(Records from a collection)
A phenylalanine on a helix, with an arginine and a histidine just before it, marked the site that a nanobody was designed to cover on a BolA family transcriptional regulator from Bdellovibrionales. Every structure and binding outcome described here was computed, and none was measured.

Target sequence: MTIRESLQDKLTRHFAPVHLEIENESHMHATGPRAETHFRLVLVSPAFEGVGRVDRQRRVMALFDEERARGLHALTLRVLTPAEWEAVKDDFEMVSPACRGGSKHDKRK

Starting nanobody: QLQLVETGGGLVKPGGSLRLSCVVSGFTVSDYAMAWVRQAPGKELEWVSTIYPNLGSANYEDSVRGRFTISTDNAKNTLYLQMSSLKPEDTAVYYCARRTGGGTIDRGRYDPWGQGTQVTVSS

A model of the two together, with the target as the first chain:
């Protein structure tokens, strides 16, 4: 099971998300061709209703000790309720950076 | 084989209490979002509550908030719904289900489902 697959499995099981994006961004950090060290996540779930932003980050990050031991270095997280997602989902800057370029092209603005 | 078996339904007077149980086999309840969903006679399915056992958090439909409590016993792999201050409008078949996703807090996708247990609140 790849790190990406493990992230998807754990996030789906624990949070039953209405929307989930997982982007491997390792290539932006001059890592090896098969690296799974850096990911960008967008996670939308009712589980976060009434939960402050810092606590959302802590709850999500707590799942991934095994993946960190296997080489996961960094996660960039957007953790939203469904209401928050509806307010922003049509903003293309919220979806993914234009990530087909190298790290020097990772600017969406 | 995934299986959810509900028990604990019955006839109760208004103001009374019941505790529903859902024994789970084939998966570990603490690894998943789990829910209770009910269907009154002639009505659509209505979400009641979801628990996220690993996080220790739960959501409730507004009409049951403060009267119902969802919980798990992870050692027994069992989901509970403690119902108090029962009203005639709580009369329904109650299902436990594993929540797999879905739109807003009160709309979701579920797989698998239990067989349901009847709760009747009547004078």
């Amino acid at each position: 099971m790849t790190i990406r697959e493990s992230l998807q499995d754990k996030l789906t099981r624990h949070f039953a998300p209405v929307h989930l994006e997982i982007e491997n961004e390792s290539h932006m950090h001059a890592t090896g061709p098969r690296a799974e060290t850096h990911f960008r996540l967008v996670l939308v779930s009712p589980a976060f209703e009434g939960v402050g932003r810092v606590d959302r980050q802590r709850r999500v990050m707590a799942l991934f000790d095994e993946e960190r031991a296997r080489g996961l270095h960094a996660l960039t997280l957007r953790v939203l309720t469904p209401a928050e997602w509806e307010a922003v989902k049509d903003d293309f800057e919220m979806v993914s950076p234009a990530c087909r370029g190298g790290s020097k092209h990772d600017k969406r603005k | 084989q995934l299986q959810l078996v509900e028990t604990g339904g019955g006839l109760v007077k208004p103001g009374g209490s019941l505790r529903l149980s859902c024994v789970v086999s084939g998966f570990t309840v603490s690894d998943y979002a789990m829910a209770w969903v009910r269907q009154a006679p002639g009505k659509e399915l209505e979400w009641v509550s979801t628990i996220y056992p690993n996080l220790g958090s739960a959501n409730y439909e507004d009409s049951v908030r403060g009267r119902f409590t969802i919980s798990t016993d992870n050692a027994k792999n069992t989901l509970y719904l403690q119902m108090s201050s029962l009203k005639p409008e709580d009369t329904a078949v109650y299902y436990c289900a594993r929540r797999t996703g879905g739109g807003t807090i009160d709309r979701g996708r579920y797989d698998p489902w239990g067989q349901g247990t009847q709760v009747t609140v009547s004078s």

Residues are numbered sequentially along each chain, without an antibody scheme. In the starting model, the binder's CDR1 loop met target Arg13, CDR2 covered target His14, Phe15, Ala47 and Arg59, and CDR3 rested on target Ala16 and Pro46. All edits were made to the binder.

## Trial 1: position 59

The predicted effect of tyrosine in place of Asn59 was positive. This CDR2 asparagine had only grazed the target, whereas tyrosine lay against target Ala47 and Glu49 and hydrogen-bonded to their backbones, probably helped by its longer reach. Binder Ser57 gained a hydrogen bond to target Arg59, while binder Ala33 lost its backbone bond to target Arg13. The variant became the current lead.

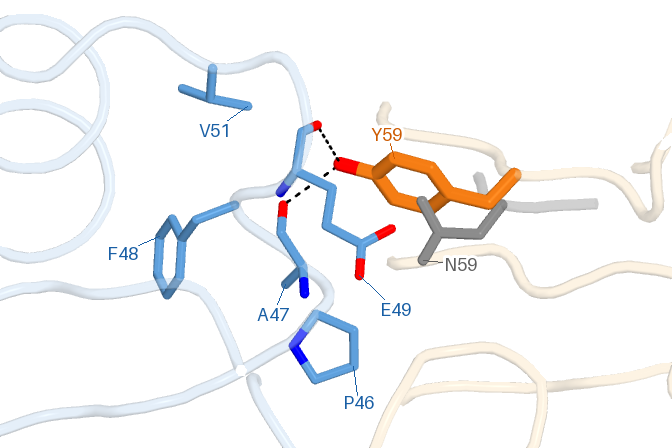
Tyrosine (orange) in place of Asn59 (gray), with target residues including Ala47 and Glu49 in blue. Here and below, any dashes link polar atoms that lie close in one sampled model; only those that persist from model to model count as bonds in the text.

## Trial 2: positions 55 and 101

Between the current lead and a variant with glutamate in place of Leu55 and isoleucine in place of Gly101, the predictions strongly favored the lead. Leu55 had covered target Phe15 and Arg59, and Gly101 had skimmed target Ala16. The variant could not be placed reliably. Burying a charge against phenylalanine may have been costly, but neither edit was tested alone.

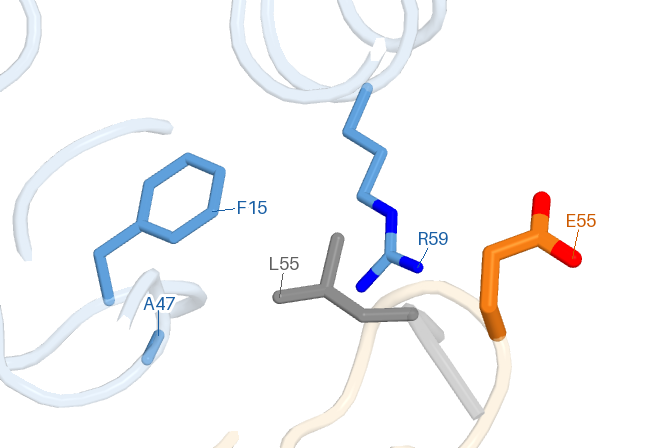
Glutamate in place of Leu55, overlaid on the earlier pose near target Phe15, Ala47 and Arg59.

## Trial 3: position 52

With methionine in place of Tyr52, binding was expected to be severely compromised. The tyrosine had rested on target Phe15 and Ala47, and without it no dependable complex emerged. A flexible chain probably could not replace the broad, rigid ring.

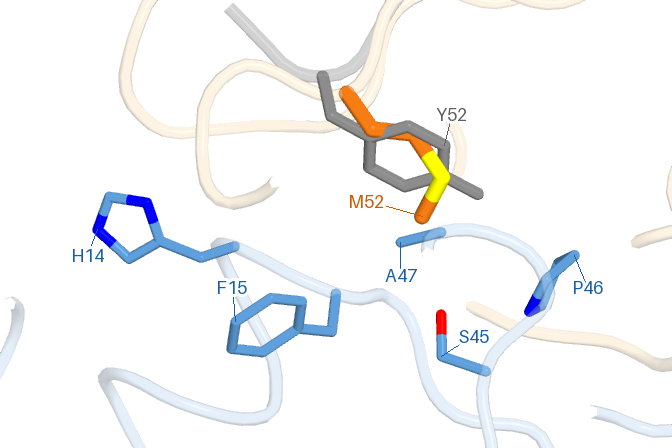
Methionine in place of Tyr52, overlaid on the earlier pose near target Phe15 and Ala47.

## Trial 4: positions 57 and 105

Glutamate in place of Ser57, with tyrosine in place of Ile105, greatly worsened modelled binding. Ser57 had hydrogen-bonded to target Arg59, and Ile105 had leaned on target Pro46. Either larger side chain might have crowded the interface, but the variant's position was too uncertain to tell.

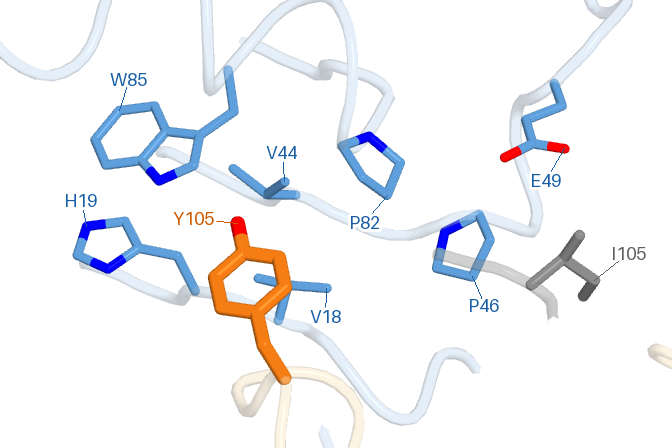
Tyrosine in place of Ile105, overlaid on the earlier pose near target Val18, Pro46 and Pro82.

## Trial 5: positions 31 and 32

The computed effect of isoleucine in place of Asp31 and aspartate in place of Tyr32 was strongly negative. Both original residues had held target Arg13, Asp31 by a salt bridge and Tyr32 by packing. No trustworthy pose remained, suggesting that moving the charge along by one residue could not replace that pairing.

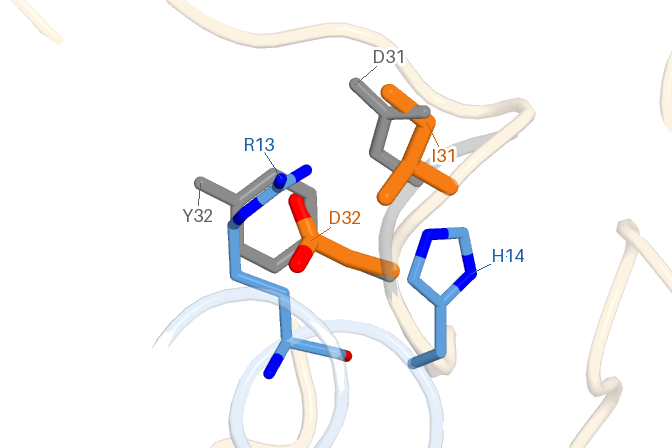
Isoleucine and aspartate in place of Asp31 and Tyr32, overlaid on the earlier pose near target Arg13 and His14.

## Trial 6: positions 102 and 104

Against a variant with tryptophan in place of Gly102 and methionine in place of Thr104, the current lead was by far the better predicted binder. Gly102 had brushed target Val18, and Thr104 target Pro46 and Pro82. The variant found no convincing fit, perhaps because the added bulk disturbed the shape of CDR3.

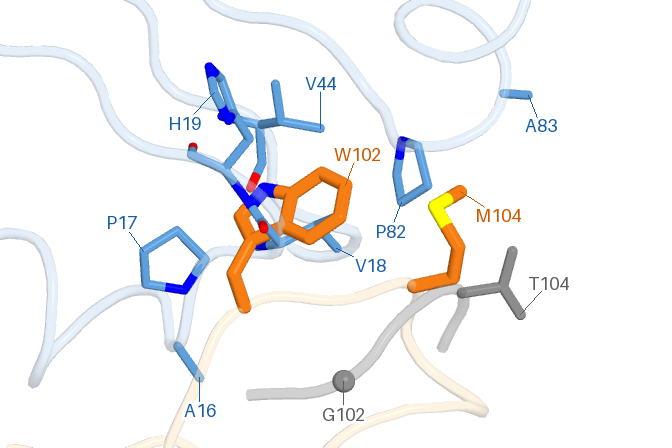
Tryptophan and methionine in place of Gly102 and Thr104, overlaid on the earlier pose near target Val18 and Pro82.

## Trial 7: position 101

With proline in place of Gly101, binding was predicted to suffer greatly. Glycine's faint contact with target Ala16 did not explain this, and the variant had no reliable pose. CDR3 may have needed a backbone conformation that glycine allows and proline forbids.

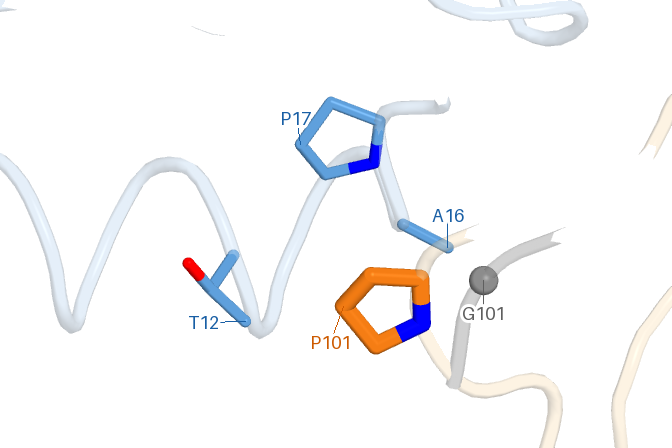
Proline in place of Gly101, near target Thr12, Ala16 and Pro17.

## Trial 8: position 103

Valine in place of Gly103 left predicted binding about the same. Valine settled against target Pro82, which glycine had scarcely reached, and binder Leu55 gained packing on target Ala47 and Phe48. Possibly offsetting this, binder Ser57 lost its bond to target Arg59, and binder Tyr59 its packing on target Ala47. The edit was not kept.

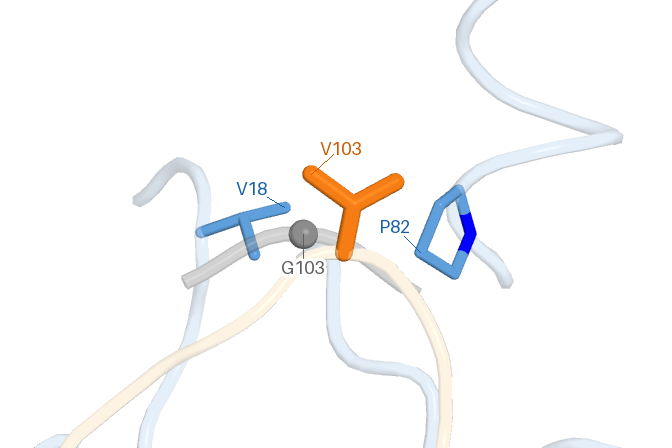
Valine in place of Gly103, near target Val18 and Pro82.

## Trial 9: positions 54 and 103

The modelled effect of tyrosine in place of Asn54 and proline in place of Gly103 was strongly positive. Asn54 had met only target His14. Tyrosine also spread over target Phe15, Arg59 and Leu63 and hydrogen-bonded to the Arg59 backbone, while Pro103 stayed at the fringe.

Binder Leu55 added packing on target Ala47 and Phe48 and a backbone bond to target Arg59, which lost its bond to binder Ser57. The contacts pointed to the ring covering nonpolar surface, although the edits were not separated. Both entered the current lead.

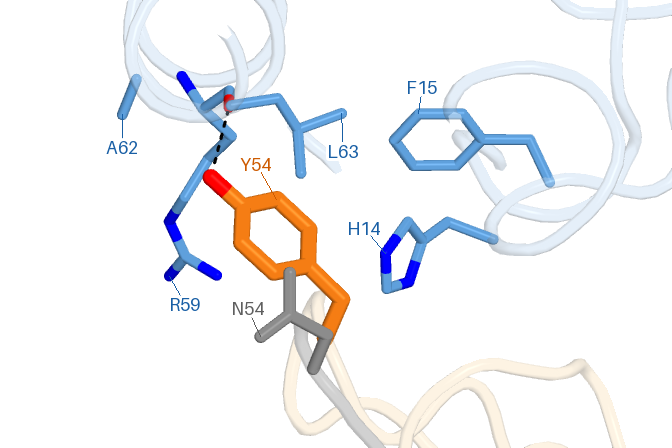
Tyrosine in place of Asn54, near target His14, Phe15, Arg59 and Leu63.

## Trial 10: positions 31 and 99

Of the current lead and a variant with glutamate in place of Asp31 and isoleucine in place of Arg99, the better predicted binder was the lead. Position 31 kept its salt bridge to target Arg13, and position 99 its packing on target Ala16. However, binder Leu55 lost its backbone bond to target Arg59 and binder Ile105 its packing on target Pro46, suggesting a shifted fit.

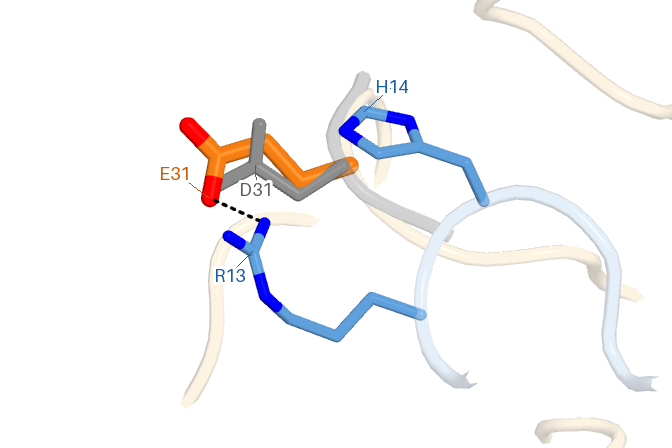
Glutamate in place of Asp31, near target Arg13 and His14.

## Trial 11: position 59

**Aim of the exercise**
Leave out every picture, and write out exactly the lines from the one with "## Trial 9: positions 54 and 103" through the end of the records above, both ends included.

**Answer box**
## Trial 9: positions 54 and 103

The modelled effect of tyrosine in place of Asn54 and proline in place of Gly103 was strongly positive. Asn54 had met only target His14. Tyrosine also spread over target Phe15, Arg59 and Leu63 and hydrogen-bonded to the Arg59 backbone, while Pro103 stayed at the fringe.

Binder Leu55 added packing on target Ala47 and Phe48 and a backbone bond to target Arg59, which lost its bond to binder Ser57. The contacts pointed to the ring covering nonpolar surface, although the edits were not separated. Both entered the current lead.

Tyrosine in place of Asn54, near target His14, Phe15, Arg59 and Leu63.

## Trial 10: positions 31 and 99

Of the current lead and a variant with glutamate in place of Asp31 and isoleucine in place of Arg99, the better predicted binder was the lead. Position 31 kept its salt bridge to target Arg13, and position 99 its packing on target Ala16. However, binder Leu55 lost its backbone bond to target Arg59 and binder Ile105 its packing on target Pro46, suggesting a shifted fit.

Glutamate in place of Asp31, near target Arg13 and His14.

## Trial 11: position 59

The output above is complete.